Das hat für mich verschiedene Ursachen:
- Erstens brauchen die meisten artenreichen Pflanzengesellschaften eine bestimmte Nutzungsform. Werden zum Beispiel artenreiche Wiesen nicht mehr mindestens einmal im Jahr zur Heugewinnung gemäht, verholzen die Gräser und Wildblumen gehen immer mehr zurück. Genauso brauchen die Pflanzen auf Weideflächen eine schonende Beweidung mit Tieren, und Pionierpflanzen frischen offenen Boden, um bestehen zu können.
- Zweitens sind zwei Drittel unserer Wildpflanzen Hungerkünstler und entfalten sich am besten auf mageren Standorten. Die meisten unserer Wiesen und Äcker sind ihnen zu nährstoffreich. Allein über die Luft landen bei uns in der Schweiz pro Jahr 40 kg Stickstoff auf einem Hektar Land.

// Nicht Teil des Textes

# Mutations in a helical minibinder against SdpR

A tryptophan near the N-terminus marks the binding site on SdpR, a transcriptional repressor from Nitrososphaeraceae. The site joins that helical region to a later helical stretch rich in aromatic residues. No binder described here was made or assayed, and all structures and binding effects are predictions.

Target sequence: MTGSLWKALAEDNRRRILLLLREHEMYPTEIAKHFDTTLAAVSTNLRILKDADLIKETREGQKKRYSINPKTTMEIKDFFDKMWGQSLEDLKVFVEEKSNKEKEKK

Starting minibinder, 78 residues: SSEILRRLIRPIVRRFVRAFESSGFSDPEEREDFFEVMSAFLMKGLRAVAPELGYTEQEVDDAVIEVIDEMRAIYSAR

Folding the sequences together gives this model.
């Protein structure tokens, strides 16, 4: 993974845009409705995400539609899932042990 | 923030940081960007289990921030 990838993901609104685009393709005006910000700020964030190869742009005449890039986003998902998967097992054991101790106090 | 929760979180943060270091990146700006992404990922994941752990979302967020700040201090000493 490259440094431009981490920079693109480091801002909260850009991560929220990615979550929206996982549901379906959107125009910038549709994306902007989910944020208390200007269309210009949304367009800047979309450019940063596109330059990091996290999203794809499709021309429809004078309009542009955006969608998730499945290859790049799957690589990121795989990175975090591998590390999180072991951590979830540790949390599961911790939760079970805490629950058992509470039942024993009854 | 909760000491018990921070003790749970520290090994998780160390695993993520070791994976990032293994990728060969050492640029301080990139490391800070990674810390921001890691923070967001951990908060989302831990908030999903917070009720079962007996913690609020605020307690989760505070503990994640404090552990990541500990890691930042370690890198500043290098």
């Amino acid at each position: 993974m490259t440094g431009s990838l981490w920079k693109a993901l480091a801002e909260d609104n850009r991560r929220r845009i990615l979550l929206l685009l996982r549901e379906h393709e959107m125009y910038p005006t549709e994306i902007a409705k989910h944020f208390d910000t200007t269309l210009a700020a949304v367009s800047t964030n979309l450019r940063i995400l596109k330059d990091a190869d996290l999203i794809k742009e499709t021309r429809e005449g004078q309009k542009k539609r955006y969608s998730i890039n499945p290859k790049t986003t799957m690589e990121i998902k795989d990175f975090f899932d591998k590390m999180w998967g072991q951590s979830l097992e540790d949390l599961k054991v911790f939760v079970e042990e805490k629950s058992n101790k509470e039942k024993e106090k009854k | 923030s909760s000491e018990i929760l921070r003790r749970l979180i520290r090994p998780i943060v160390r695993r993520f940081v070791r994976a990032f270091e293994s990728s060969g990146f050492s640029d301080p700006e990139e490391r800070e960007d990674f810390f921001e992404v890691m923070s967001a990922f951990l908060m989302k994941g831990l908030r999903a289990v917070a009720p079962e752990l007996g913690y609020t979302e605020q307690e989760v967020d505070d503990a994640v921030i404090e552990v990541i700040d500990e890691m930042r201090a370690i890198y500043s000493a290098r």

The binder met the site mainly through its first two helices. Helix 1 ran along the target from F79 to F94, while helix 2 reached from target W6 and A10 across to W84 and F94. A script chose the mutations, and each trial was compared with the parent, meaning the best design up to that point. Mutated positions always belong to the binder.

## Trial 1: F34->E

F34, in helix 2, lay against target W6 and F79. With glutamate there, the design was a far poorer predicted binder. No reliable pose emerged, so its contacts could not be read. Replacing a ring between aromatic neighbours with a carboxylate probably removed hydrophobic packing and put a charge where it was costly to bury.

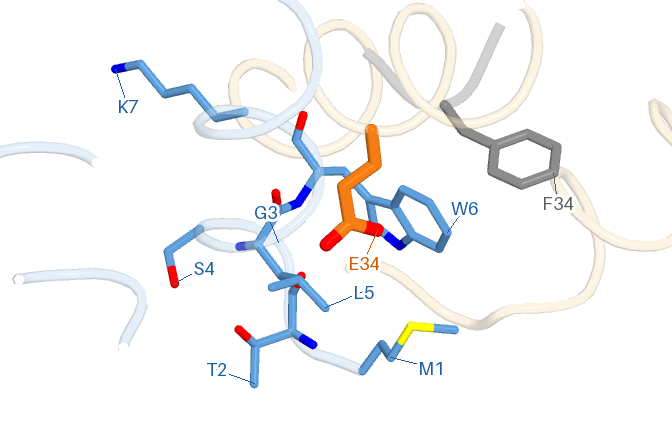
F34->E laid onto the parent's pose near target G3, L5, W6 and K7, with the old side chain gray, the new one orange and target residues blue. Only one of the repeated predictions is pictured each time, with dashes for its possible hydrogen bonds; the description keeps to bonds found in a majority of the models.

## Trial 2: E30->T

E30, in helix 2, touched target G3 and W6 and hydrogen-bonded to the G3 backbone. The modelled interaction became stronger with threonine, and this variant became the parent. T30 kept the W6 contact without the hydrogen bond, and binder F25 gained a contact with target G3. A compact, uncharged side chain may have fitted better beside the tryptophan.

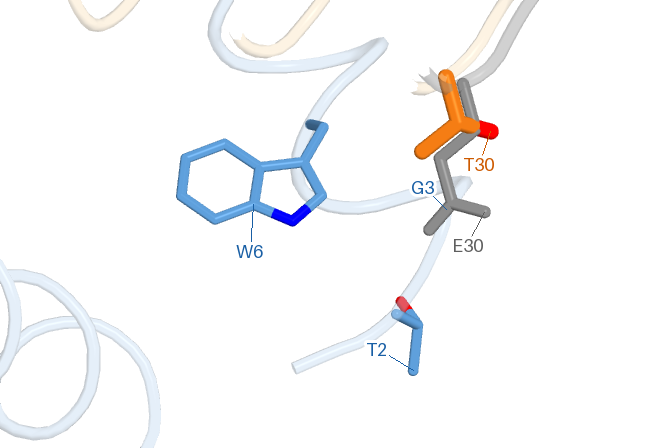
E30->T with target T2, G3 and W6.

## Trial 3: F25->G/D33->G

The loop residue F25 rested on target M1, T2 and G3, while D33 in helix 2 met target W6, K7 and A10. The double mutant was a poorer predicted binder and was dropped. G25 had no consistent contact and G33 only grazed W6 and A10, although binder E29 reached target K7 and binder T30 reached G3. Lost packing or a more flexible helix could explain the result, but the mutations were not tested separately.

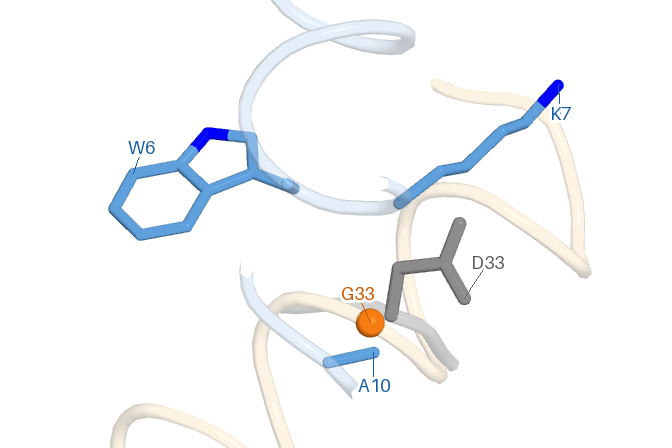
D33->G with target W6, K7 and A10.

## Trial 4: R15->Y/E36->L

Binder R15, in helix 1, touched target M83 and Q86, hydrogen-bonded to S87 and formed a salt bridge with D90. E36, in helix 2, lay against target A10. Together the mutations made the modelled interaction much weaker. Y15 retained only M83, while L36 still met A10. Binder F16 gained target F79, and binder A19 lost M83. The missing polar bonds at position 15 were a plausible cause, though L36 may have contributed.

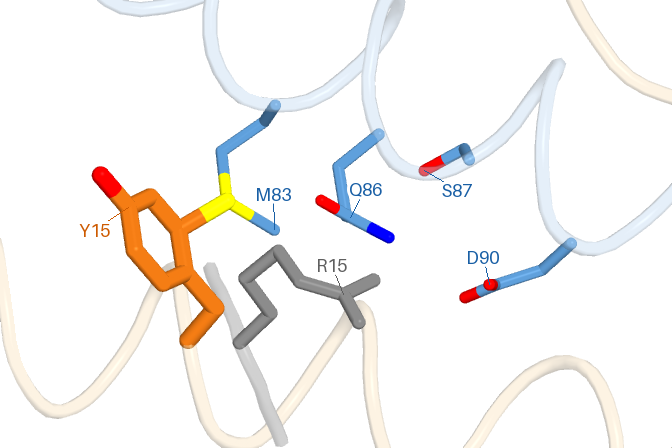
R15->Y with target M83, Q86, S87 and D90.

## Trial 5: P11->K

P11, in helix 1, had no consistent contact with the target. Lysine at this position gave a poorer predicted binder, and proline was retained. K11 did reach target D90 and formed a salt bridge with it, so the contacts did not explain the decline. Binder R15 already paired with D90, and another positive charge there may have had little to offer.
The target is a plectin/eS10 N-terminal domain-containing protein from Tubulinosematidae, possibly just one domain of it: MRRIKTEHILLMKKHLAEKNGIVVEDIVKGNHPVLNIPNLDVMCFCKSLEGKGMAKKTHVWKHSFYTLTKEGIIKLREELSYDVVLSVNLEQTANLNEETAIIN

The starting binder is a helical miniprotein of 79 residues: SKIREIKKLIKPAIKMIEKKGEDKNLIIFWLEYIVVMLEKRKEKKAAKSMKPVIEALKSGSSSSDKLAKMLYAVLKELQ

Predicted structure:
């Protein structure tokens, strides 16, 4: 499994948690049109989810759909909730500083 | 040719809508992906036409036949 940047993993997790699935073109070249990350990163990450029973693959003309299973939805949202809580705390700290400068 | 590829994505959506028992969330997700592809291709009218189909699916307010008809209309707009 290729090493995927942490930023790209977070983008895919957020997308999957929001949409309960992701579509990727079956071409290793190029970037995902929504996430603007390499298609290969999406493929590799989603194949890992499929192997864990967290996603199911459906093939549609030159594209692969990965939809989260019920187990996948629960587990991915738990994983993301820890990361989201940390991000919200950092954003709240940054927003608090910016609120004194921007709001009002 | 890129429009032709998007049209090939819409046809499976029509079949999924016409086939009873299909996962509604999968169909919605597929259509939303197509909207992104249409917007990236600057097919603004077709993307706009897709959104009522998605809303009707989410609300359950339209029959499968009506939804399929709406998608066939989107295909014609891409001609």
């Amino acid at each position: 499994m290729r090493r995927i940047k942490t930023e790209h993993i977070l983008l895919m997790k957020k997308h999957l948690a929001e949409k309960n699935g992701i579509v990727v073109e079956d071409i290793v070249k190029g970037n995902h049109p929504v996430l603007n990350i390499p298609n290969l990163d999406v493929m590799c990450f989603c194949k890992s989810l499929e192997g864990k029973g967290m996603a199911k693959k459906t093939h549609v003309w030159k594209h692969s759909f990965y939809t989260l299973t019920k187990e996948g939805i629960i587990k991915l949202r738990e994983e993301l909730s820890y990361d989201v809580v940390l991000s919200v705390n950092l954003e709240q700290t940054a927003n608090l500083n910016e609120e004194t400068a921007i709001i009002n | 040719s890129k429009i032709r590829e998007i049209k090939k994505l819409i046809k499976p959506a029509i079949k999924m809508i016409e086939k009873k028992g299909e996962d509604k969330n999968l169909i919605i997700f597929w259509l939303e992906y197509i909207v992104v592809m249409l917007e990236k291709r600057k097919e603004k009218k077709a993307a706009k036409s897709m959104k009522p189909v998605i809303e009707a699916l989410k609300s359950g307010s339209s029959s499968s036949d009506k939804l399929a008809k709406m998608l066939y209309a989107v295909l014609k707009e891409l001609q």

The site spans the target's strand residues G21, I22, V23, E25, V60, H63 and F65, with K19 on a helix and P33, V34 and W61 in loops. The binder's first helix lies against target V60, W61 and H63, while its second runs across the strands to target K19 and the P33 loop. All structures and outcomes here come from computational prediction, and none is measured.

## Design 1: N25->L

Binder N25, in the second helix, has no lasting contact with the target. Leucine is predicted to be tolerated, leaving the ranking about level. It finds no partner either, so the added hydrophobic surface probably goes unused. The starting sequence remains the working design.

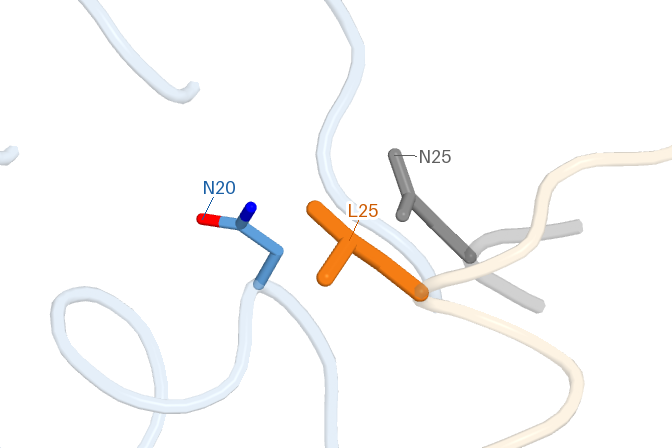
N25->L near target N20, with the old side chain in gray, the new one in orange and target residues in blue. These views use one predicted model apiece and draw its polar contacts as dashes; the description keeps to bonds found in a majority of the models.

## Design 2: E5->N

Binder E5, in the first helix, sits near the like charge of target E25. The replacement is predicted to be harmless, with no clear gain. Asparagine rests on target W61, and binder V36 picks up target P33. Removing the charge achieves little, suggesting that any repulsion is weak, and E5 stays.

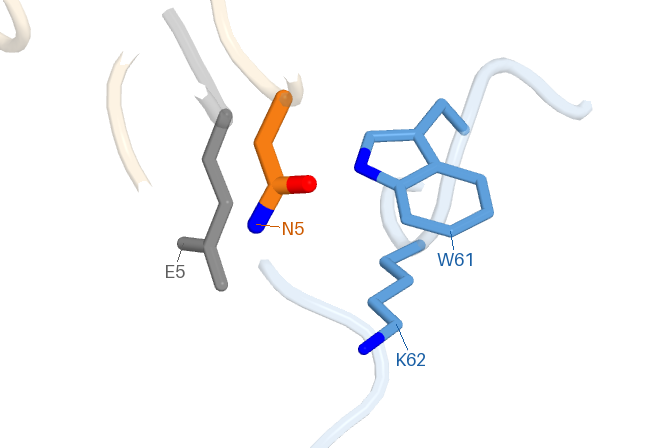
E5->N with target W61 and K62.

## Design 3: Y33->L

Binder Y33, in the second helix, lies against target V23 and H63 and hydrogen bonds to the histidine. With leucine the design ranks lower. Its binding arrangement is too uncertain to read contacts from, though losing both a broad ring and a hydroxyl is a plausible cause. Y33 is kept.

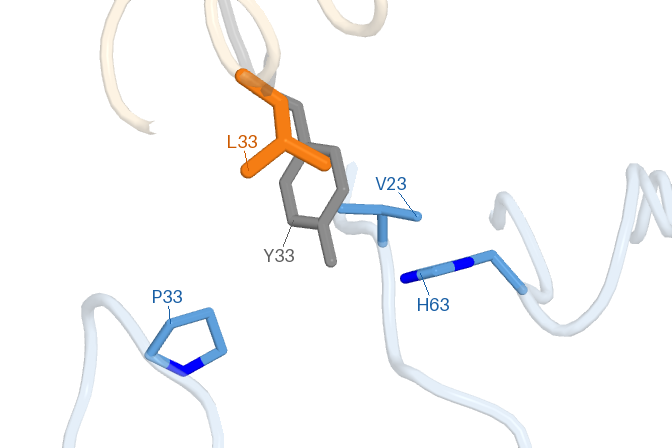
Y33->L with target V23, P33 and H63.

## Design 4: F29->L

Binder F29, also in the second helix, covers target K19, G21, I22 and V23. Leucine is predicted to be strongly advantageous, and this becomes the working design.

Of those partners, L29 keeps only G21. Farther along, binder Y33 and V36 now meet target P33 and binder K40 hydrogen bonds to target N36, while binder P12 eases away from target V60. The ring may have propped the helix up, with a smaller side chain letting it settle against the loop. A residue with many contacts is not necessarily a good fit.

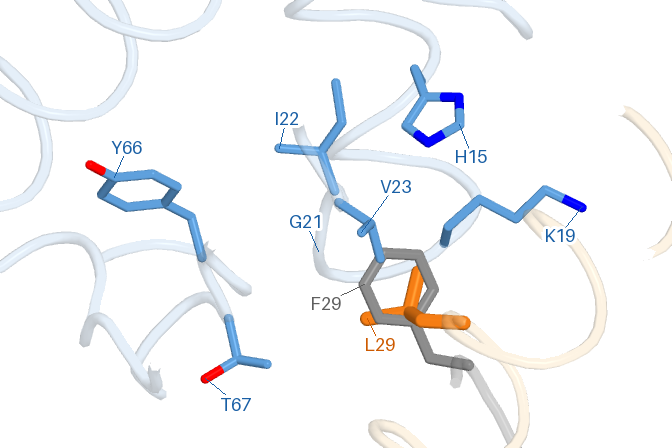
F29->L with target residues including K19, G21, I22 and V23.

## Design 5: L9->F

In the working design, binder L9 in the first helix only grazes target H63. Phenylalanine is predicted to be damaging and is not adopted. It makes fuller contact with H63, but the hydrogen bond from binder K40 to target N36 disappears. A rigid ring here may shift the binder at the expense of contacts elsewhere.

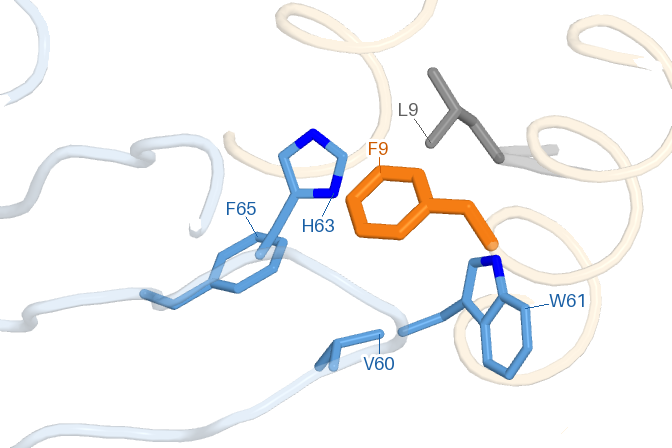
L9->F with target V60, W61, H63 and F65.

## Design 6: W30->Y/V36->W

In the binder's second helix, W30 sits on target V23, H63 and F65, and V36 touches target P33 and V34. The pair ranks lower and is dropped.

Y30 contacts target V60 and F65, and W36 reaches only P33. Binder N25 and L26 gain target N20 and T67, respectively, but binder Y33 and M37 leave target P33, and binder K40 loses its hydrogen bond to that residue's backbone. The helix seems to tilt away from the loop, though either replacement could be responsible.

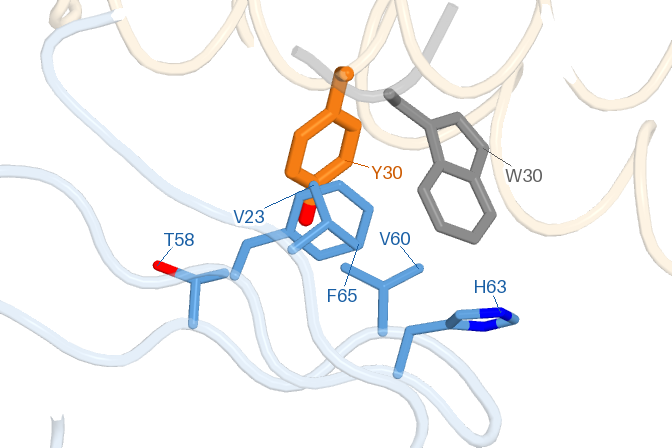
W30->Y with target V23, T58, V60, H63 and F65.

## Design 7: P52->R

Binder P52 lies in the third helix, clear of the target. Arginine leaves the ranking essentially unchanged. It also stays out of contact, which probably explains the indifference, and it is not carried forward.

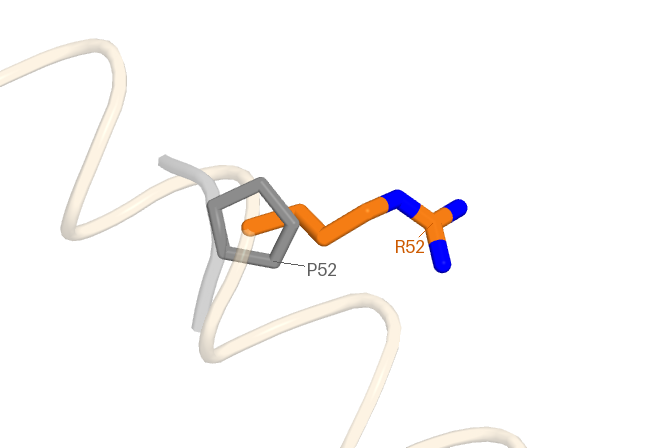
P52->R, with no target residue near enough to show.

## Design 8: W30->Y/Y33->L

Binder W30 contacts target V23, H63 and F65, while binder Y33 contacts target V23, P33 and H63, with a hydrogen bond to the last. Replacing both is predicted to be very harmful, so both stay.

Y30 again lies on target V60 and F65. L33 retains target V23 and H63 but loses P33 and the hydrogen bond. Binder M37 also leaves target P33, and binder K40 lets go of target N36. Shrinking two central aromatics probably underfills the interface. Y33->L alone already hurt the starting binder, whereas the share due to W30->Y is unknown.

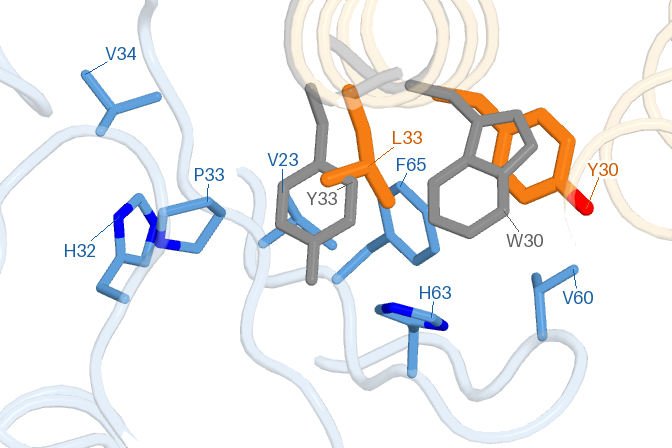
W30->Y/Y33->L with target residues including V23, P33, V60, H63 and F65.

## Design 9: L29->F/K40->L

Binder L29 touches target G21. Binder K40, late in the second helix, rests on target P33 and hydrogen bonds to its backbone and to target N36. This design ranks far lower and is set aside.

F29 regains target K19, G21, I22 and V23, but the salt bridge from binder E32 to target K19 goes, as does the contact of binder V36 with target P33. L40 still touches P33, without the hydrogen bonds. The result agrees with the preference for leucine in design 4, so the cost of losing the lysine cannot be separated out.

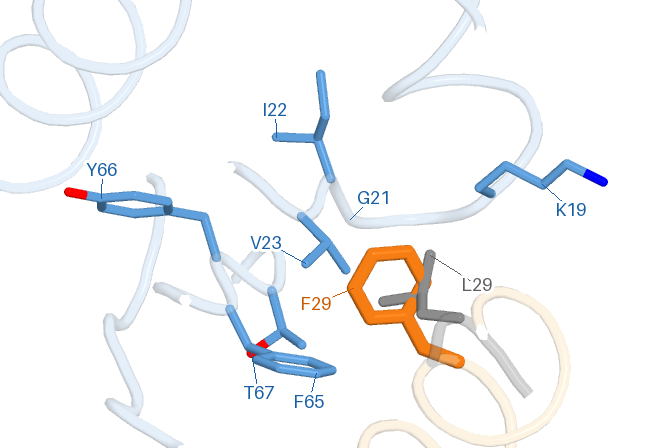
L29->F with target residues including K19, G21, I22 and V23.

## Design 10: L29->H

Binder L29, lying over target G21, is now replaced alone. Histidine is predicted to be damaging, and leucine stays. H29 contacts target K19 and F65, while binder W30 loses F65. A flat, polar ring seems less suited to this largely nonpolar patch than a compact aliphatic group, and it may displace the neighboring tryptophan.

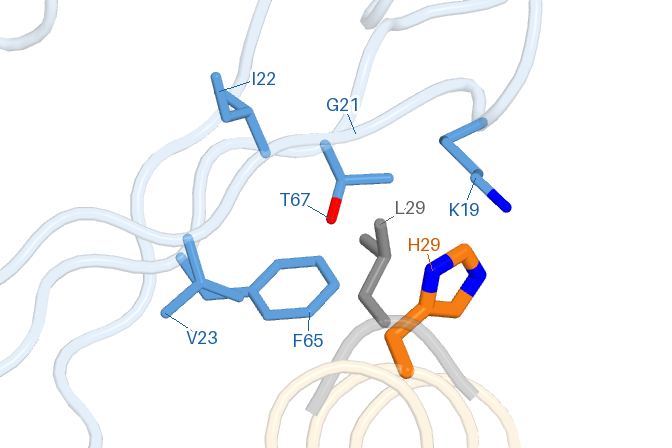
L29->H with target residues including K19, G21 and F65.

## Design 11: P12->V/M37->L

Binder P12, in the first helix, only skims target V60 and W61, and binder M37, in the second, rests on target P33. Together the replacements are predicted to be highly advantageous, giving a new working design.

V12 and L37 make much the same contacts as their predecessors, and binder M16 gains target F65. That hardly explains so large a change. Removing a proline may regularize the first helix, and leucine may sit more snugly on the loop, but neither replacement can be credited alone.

Das wäre im Mittelalter eine ansehnliche Volldüngung gewesen. Wird eine nährstoffreiche Wiese oder ein Garten sich selbst überlassen, werden sich vor allem konkurrenzstarke, starkwüchsige Arten durchsetzen und die pflanzlichen Bewohner magerer Standorte knallhart verdrängen. Denn diese können ihre Stärken erst auf nährstoffarmen Flächen gegenüber den Starkzehrern ausspielen.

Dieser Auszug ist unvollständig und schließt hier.